Material for this task section start

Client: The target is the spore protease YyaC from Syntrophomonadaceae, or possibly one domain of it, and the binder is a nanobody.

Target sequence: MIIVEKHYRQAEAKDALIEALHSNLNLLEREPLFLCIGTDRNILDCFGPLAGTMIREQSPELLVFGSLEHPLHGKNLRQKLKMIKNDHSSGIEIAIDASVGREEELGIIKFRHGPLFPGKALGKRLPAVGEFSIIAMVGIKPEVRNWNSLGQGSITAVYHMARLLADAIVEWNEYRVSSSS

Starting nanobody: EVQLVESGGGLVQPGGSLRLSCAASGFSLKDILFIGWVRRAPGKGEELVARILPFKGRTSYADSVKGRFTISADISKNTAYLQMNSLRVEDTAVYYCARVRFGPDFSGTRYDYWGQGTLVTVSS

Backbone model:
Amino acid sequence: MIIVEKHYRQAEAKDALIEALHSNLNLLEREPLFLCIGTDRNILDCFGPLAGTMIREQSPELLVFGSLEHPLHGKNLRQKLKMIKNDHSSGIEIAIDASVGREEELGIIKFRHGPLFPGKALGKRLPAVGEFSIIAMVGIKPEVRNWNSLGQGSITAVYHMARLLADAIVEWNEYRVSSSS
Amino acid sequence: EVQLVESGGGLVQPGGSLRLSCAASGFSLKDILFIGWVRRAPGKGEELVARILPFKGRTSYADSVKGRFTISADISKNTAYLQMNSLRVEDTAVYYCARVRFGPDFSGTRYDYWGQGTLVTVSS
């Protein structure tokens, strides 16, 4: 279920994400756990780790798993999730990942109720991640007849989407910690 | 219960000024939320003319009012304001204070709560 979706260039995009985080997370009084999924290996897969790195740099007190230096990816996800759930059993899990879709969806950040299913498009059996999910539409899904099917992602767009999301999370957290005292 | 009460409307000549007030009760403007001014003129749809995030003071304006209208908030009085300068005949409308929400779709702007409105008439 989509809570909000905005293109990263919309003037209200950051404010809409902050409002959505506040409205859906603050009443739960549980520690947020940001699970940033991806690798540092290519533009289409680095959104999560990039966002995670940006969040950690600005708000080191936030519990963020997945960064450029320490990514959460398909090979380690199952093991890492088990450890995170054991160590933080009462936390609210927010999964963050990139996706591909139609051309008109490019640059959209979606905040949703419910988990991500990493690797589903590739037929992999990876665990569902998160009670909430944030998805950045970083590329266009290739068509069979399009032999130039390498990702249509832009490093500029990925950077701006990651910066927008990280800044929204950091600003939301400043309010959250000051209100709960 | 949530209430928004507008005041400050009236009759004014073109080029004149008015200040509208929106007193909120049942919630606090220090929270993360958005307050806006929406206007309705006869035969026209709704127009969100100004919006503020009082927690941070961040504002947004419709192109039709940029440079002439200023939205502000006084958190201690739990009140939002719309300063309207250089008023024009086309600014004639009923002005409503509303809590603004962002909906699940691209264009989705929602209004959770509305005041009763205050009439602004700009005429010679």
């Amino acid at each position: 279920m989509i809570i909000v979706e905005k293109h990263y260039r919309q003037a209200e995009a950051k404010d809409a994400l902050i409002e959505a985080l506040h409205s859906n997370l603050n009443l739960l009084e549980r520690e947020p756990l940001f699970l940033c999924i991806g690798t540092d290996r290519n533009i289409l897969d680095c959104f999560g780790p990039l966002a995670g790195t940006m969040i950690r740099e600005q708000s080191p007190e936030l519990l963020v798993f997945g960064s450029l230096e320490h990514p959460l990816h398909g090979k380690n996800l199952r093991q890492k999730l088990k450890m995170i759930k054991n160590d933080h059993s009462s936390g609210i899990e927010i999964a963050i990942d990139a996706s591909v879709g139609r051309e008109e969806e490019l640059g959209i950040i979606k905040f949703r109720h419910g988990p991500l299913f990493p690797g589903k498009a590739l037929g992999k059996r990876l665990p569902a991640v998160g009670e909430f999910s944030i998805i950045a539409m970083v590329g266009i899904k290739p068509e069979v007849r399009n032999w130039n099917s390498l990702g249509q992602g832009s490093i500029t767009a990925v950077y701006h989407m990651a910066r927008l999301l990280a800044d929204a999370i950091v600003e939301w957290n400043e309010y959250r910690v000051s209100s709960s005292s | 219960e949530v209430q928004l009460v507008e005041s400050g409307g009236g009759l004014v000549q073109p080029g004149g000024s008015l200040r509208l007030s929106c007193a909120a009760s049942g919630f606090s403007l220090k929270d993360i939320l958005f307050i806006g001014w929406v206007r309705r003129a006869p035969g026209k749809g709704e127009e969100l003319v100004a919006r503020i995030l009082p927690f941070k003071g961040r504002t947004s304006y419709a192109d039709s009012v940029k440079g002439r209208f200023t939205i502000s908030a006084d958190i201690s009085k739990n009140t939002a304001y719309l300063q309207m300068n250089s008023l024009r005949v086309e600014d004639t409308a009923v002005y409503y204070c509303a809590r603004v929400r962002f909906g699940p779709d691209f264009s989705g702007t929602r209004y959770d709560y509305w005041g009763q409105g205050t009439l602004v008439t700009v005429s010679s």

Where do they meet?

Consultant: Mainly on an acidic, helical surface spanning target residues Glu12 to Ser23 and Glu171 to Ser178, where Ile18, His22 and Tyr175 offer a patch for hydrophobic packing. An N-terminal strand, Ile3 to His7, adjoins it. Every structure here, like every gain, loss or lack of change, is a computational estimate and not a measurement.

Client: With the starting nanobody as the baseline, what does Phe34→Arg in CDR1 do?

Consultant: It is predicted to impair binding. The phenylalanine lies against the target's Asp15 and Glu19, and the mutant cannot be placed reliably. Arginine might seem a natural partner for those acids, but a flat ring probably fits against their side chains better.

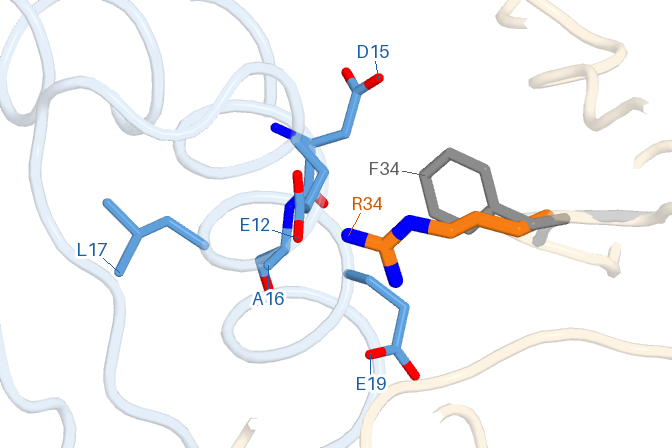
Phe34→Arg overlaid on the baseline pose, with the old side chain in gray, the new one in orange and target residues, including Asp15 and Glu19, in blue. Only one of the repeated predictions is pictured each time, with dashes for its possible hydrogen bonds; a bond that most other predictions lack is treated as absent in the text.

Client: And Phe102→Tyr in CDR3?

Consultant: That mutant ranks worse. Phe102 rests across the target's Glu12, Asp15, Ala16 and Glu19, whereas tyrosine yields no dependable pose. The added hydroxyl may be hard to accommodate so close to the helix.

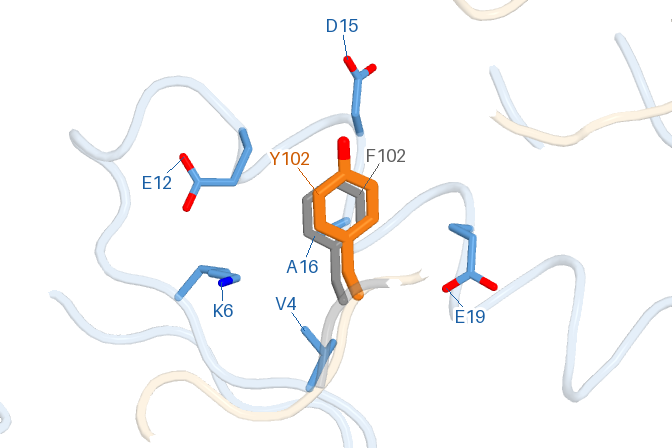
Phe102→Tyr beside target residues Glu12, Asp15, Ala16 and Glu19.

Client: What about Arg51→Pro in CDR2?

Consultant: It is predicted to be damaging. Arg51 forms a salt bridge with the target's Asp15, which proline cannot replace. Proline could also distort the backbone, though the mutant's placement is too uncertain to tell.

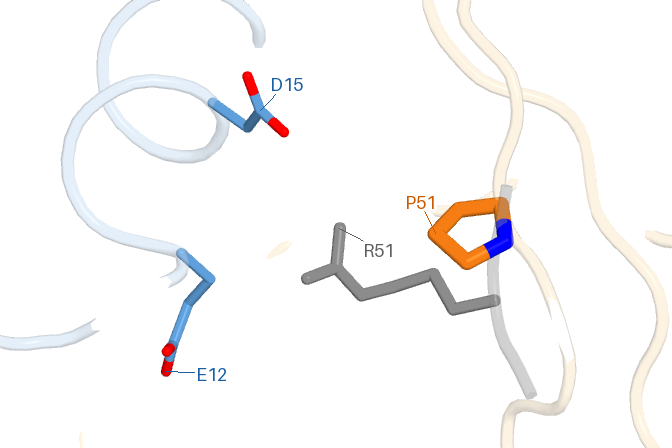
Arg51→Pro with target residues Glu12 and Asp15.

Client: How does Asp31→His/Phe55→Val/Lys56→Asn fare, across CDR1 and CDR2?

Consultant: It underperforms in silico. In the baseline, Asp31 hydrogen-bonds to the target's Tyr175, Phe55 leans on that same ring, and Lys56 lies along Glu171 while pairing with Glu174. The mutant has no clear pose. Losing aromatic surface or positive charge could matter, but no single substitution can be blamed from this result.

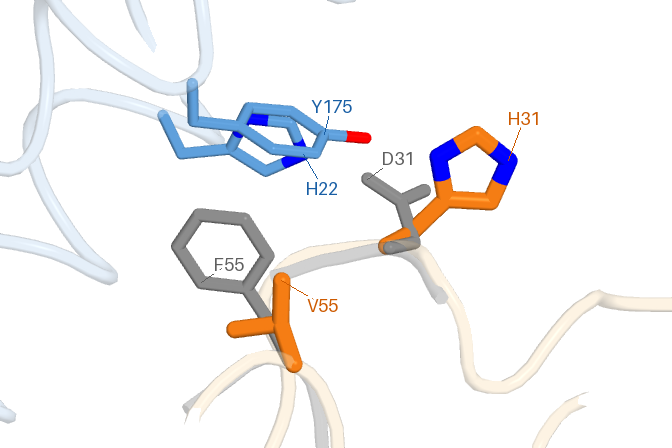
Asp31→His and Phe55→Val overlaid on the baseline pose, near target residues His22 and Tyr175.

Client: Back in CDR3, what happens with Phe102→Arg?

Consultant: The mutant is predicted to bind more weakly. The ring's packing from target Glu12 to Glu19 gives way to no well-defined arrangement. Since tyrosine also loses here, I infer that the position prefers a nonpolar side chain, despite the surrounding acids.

Material for this task section end

Directions for this task. Write out the listing word for word, omitting the pictures it holds.

Task output.
Client: The target is the spore protease YyaC from Syntrophomonadaceae, or possibly one domain of it, and the binder is a nanobody.

Target sequence: MIIVEKHYRQAEAKDALIEALHSNLNLLEREPLFLCIGTDRNILDCFGPLAGTMIREQSPELLVFGSLEHPLHGKNLRQKLKMIKNDHSSGIEIAIDASVGREEELGIIKFRHGPLFPGKALGKRLPAVGEFSIIAMVGIKPEVRNWNSLGQGSITAVYHMARLLADAIVEWNEYRVSSSS

Starting nanobody: EVQLVESGGGLVQPGGSLRLSCAASGFSLKDILFIGWVRRAPGKGEELVARILPFKGRTSYADSVKGRFTISADISKNTAYLQMNSLRVEDTAVYYCARVRFGPDFSGTRYDYWGQGTLVTVSS

Backbone model:
Amino acid sequence: MIIVEKHYRQAEAKDALIEALHSNLNLLEREPLFLCIGTDRNILDCFGPLAGTMIREQSPELLVFGSLEHPLHGKNLRQKLKMIKNDHSSGIEIAIDASVGREEELGIIKFRHGPLFPGKALGKRLPAVGEFSIIAMVGIKPEVRNWNSLGQGSITAVYHMARLLADAIVEWNEYRVSSSS
Amino acid sequence: EVQLVESGGGLVQPGGSLRLSCAASGFSLKDILFIGWVRRAPGKGEELVARILPFKGRTSYADSVKGRFTISADISKNTAYLQMNSLRVEDTAVYYCARVRFGPDFSGTRYDYWGQGTLVTVSS
């Protein structure tokens, strides 16, 4: 279920994400756990780790798993999730990942109720991640007849989407910690 | 219960000024939320003319009012304001204070709560 979706260039995009985080997370009084999924290996897969790195740099007190230096990816996800759930059993899990879709969806950040299913498009059996999910539409899904099917992602767009999301999370957290005292 | 009460409307000549007030009760403007001014003129749809995030003071304006209208908030009085300068005949409308929400779709702007409105008439 989509809570909000905005293109990263919309003037209200950051404010809409902050409002959505506040409205859906603050009443739960549980520690947020940001699970940033991806690798540092290519533009289409680095959104999560990039966002995670940006969040950690600005708000080191936030519990963020997945960064450029320490990514959460398909090979380690199952093991890492088990450890995170054991160590933080009462936390609210927010999964963050990139996706591909139609051309008109490019640059959209979606905040949703419910988990991500990493690797589903590739037929992999990876665990569902998160009670909430944030998805950045970083590329266009290739068509069979399009032999130039390498990702249509832009490093500029990925950077701006990651910066927008990280800044929204950091600003939301400043309010959250000051209100709960 | 949530209430928004507008005041400050009236009759004014073109080029004149008015200040509208929106007193909120049942919630606090220090929270993360958005307050806006929406206007309705006869035969026209709704127009969100100004919006503020009082927690941070961040504002947004419709192109039709940029440079002439200023939205502000006084958190201690739990009140939002719309300063309207250089008023024009086309600014004639009923002005409503509303809590603004962002909906699940691209264009989705929602209004959770509305005041009763205050009439602004700009005429010679």
């Amino acid at each position: 279920m989509i809570i909000v979706e905005k293109h990263y260039r919309q003037a209200e995009a950051k404010d809409a994400l902050i409002e959505a985080l506040h409205s859906n997370l603050n009443l739960l009084e549980r520690e947020p756990l940001f699970l940033c999924i991806g690798t540092d290996r290519n533009i289409l897969d680095c959104f999560g780790p990039l966002a995670g790195t940006m969040i950690r740099e600005q708000s080191p007190e936030l519990l963020v798993f997945g960064s450029l230096e320490h990514p959460l990816h398909g090979k380690n996800l199952r093991q890492k999730l088990k450890m995170i759930k054991n160590d933080h059993s009462s936390g609210i899990e927010i999964a963050i990942d990139a996706s591909v879709g139609r051309e008109e969806e490019l640059g959209i950040i979606k905040f949703r109720h419910g988990p991500l299913f990493p690797g589903k498009a590739l037929g992999k059996r990876l665990p569902a991640v998160g009670e909430f999910s944030i998805i950045a539409m970083v590329g266009i899904k290739p068509e069979v007849r399009n032999w130039n099917s390498l990702g249509q992602g832009s490093i500029t767009a990925v950077y701006h989407m990651a910066r927008l999301l990280a800044d929204a999370i950091v600003e939301w957290n400043e309010y959250r910690v000051s209100s709960s005292s | 219960e949530v209430q928004l009460v507008e005041s400050g409307g009236g009759l004014v000549q073109p080029g004149g000024s008015l200040r509208l007030s929106c007193a909120a009760s049942g919630f606090s403007l220090k929270d993360i939320l958005f307050i806006g001014w929406v206007r309705r003129a006869p035969g026209k749809g709704e127009e969100l003319v100004a919006r503020i995030l009082p927690f941070k003071g961040r504002t947004s304006y419709a192109d039709s009012v940029k440079g002439r209208f200023t939205i502000s908030a006084d958190i201690s009085k739990n009140t939002a304001y719309l300063q309207m300068n250089s008023l024009r005949v086309e600014d004639t409308a009923v002005y409503y204070c509303a809590r603004v929400r962002f909906g699940p779709d691209f264009s989705g702007t929602r209004y959770d709560y509305w005041g009763q409105g205050t009439l602004v008439t700009v005429s010679s």

Where do they meet?

Consultant: Mainly on an acidic, helical surface spanning target residues Glu12 to Ser23 and Glu171 to Ser178, where Ile18, His22 and Tyr175 offer a patch for hydrophobic packing. An N-terminal strand, Ile3 to His7, adjoins it. Every structure here, like every gain, loss or lack of change, is a computational estimate and not a measurement.

Client: With the starting nanobody as the baseline, what does Phe34→Arg in CDR1 do?

Consultant: It is predicted to impair binding. The phenylalanine lies against the target's Asp15 and Glu19, and the mutant cannot be placed reliably. Arginine might seem a natural partner for those acids, but a flat ring probably fits against their side chains better.

Phe34→Arg overlaid on the baseline pose, with the old side chain in gray, the new one in orange and target residues, including Asp15 and Glu19, in blue. Only one of the repeated predictions is pictured each time, with dashes for its possible hydrogen bonds; a bond that most other predictions lack is treated as absent in the text.

Client: And Phe102→Tyr in CDR3?

Consultant: That mutant ranks worse. Phe102 rests across the target's Glu12, Asp15, Ala16 and Glu19, whereas tyrosine yields no dependable pose. The added hydroxyl may be hard to accommodate so close to the helix.

Phe102→Tyr beside target residues Glu12, Asp15, Ala16 and Glu19.

Client: What about Arg51→Pro in CDR2?

Consultant: It is predicted to be damaging. Arg51 forms a salt bridge with the target's Asp15, which proline cannot replace. Proline could also distort the backbone, though the mutant's placement is too uncertain to tell.

Arg51→Pro with target residues Glu12 and Asp15.

Client: How does Asp31→His/Phe55→Val/Lys56→Asn fare, across CDR1 and CDR2?

Consultant: It underperforms in silico. In the baseline, Asp31 hydrogen-bonds to the target's Tyr175, Phe55 leans on that same ring, and Lys56 lies along Glu171 while pairing with Glu174. The mutant has no clear pose. Losing aromatic surface or positive charge could matter, but no single substitution can be blamed from this result.

Asp31→His and Phe55→Val overlaid on the baseline pose, near target residues His22 and Tyr175.

Client: Back in CDR3, what happens with Phe102→Arg?

Consultant: The mutant is predicted to bind more weakly. The ring's packing from target Glu12 to Glu19 gives way to no well-defined arrangement. Since tyrosine also loses here, I infer that the position prefers a nonpolar side chain, despite the surrounding acids.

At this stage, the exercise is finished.